INSTRUCTIONS FOR THE TASK:
Within the entries below, the lines from the one with "Starting nanobody (VHH)" through the one with "Residues are numbered" are to be set down exactly, both ends kept.

Data excerpts
────
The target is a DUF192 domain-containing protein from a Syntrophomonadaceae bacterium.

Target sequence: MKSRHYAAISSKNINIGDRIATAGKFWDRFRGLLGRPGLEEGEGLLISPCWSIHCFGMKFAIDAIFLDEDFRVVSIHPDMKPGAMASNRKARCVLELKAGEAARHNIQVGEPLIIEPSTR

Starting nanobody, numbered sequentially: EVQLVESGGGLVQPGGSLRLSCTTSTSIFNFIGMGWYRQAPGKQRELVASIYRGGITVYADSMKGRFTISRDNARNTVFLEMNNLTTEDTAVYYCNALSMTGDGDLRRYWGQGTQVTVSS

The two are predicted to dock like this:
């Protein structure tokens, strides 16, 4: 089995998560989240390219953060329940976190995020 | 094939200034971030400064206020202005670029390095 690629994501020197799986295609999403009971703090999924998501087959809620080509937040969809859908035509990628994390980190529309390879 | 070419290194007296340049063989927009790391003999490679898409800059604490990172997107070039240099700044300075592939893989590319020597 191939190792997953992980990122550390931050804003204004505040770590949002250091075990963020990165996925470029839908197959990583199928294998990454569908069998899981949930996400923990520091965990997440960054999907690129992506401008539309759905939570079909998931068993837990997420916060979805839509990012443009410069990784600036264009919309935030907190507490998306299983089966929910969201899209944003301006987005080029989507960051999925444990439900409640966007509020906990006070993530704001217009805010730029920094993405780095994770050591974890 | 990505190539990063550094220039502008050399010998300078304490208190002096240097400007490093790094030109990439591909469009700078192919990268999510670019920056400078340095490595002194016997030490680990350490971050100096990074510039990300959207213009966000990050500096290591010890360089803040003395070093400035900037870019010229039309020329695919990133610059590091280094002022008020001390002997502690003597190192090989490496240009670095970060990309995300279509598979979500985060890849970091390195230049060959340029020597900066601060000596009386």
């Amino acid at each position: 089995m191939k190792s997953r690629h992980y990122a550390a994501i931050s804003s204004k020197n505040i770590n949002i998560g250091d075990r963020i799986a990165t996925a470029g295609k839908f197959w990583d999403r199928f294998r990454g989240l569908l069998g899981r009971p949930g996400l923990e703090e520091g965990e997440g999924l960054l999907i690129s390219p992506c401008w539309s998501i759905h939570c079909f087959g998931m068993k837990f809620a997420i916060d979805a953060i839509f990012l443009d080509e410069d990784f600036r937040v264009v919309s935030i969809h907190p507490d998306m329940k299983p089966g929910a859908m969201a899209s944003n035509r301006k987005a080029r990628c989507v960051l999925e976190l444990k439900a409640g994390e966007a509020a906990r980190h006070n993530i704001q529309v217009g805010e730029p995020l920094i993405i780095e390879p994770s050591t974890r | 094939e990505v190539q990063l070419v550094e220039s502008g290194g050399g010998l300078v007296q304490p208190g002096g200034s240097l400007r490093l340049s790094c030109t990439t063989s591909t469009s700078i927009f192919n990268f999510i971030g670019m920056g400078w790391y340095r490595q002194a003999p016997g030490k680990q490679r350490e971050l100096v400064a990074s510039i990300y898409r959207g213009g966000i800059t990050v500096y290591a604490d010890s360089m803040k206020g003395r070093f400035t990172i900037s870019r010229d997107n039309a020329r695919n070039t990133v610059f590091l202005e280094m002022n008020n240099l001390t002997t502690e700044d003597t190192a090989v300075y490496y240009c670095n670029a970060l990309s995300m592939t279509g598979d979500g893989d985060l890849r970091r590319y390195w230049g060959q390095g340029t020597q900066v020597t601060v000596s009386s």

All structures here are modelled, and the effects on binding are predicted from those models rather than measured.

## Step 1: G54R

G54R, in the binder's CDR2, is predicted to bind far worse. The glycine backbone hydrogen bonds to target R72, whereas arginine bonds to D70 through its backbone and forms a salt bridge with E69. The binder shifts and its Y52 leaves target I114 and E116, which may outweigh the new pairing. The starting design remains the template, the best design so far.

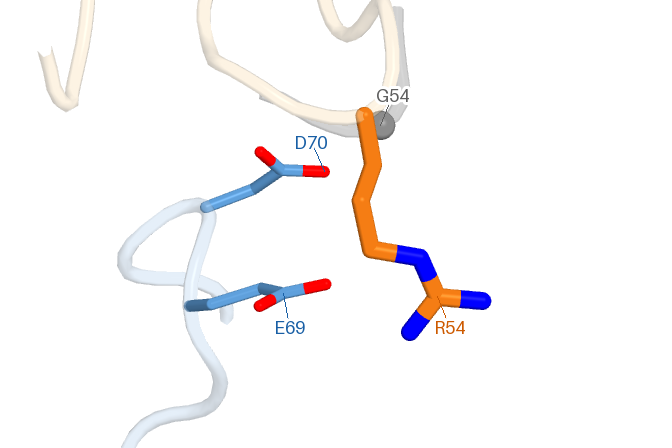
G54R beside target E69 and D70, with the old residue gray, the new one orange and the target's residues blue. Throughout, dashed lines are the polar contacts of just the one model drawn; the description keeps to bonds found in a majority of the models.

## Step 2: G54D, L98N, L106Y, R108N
────
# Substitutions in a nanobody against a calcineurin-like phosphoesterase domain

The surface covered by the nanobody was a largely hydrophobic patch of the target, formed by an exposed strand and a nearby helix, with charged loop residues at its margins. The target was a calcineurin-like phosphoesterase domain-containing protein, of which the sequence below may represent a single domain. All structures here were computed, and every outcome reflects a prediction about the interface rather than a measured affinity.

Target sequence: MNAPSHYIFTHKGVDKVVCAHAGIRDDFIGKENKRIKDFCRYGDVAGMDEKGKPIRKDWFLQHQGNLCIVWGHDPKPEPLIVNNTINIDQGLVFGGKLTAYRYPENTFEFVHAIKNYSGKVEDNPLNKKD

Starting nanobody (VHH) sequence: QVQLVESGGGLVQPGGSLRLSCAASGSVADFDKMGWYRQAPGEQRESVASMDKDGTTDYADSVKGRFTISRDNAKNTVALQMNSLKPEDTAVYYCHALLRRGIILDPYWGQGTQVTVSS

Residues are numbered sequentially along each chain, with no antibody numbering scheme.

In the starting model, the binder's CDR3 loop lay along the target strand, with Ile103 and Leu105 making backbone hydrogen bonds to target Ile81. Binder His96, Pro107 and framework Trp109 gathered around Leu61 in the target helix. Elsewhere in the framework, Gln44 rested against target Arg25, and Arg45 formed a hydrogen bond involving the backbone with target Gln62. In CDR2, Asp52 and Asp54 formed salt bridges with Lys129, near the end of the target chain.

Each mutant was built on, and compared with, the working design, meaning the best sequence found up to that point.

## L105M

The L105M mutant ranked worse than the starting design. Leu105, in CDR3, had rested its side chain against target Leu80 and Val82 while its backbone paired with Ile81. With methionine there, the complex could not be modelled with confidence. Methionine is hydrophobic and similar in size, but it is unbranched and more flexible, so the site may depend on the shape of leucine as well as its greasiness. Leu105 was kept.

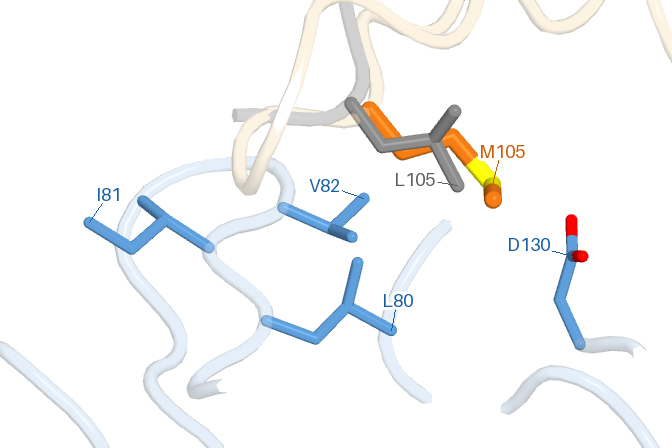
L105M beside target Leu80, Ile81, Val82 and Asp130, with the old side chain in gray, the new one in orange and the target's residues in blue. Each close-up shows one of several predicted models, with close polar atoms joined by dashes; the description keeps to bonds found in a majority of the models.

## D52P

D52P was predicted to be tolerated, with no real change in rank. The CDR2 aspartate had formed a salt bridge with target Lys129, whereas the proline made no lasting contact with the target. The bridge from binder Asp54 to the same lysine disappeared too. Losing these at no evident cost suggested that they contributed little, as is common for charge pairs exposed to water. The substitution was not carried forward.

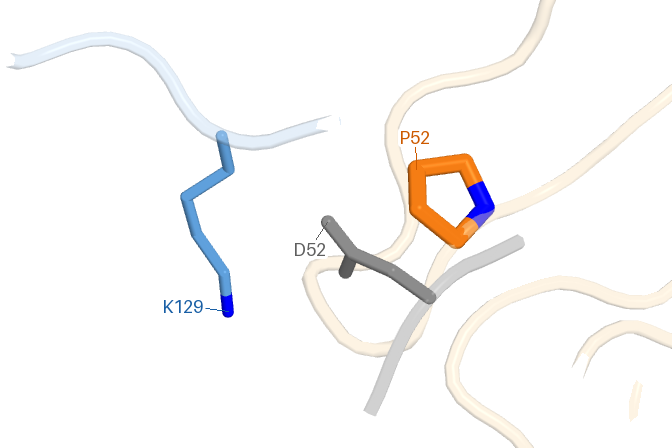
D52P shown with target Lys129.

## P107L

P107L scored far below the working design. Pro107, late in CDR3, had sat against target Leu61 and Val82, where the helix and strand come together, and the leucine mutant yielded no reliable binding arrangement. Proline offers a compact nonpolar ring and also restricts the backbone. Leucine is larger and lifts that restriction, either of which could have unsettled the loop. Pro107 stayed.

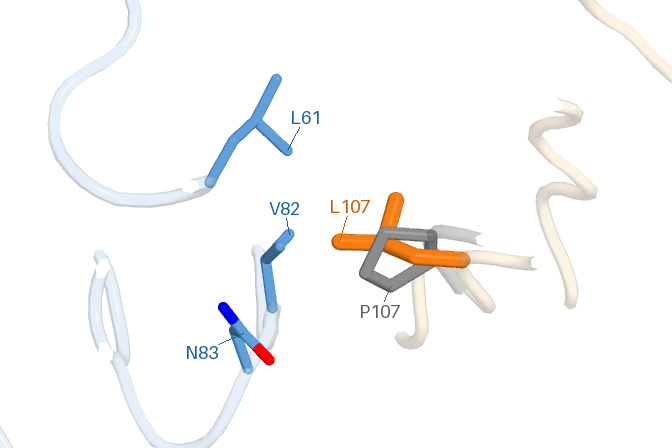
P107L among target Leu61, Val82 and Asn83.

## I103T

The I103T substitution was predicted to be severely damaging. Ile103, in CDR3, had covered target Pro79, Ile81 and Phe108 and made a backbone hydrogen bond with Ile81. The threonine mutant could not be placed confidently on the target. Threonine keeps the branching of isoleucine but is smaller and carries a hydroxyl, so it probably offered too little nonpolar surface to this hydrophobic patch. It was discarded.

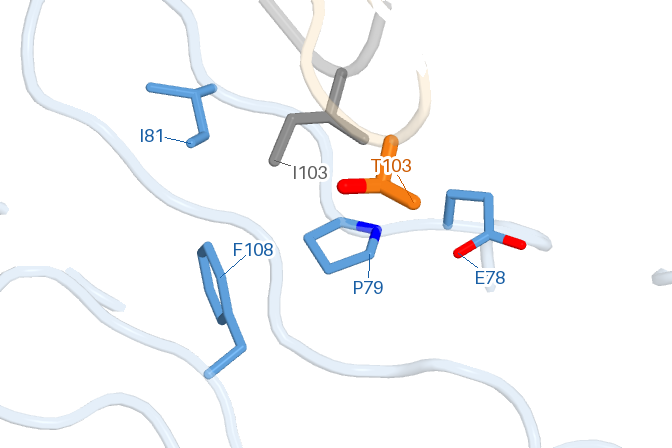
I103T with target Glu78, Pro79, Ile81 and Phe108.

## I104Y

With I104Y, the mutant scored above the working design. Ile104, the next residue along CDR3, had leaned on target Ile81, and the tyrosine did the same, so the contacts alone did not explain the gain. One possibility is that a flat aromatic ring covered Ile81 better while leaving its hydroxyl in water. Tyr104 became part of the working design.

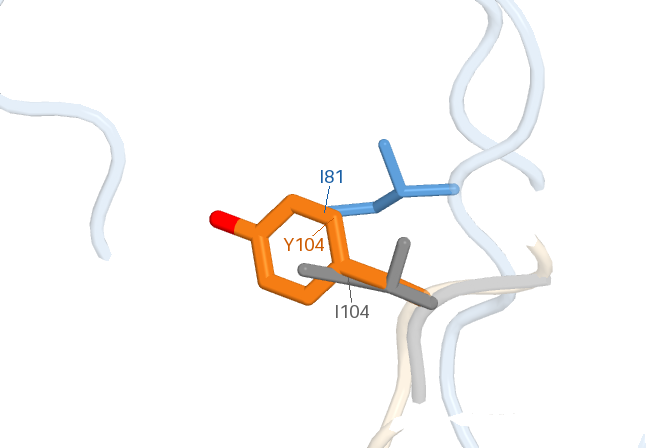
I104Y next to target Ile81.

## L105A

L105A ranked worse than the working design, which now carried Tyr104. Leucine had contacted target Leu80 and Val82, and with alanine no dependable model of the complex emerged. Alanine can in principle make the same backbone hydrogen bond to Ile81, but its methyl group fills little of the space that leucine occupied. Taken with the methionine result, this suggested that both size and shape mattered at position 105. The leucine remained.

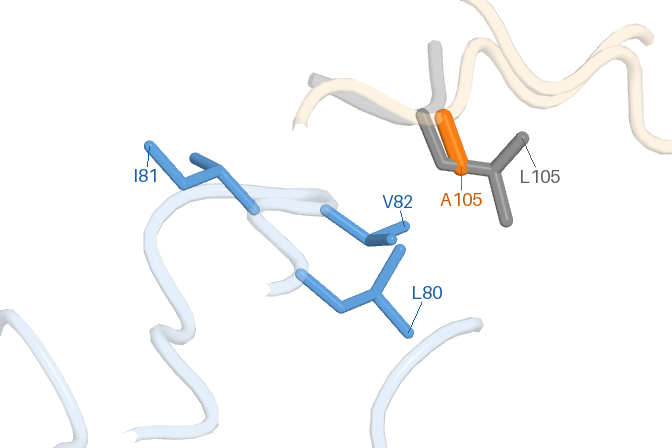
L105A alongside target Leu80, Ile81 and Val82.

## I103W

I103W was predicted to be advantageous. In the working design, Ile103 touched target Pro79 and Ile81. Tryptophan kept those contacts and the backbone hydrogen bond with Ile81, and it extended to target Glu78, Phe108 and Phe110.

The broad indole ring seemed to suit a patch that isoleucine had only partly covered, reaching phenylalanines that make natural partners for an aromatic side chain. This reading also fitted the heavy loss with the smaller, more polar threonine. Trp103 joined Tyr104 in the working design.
────
ANSWER FOR THE TASK:
Starting nanobody (VHH) sequence: QVQLVESGGGLVQPGGSLRLSCAASGSVADFDKMGWYRQAPGEQRESVASMDKDGTTDYADSVKGRFTISRDNAKNTVALQMNSLKPEDTAVYYCHALLRRGIILDPYWGQGTQVTVSS

Residues are numbered sequentially along each chain, with no antibody numbering scheme.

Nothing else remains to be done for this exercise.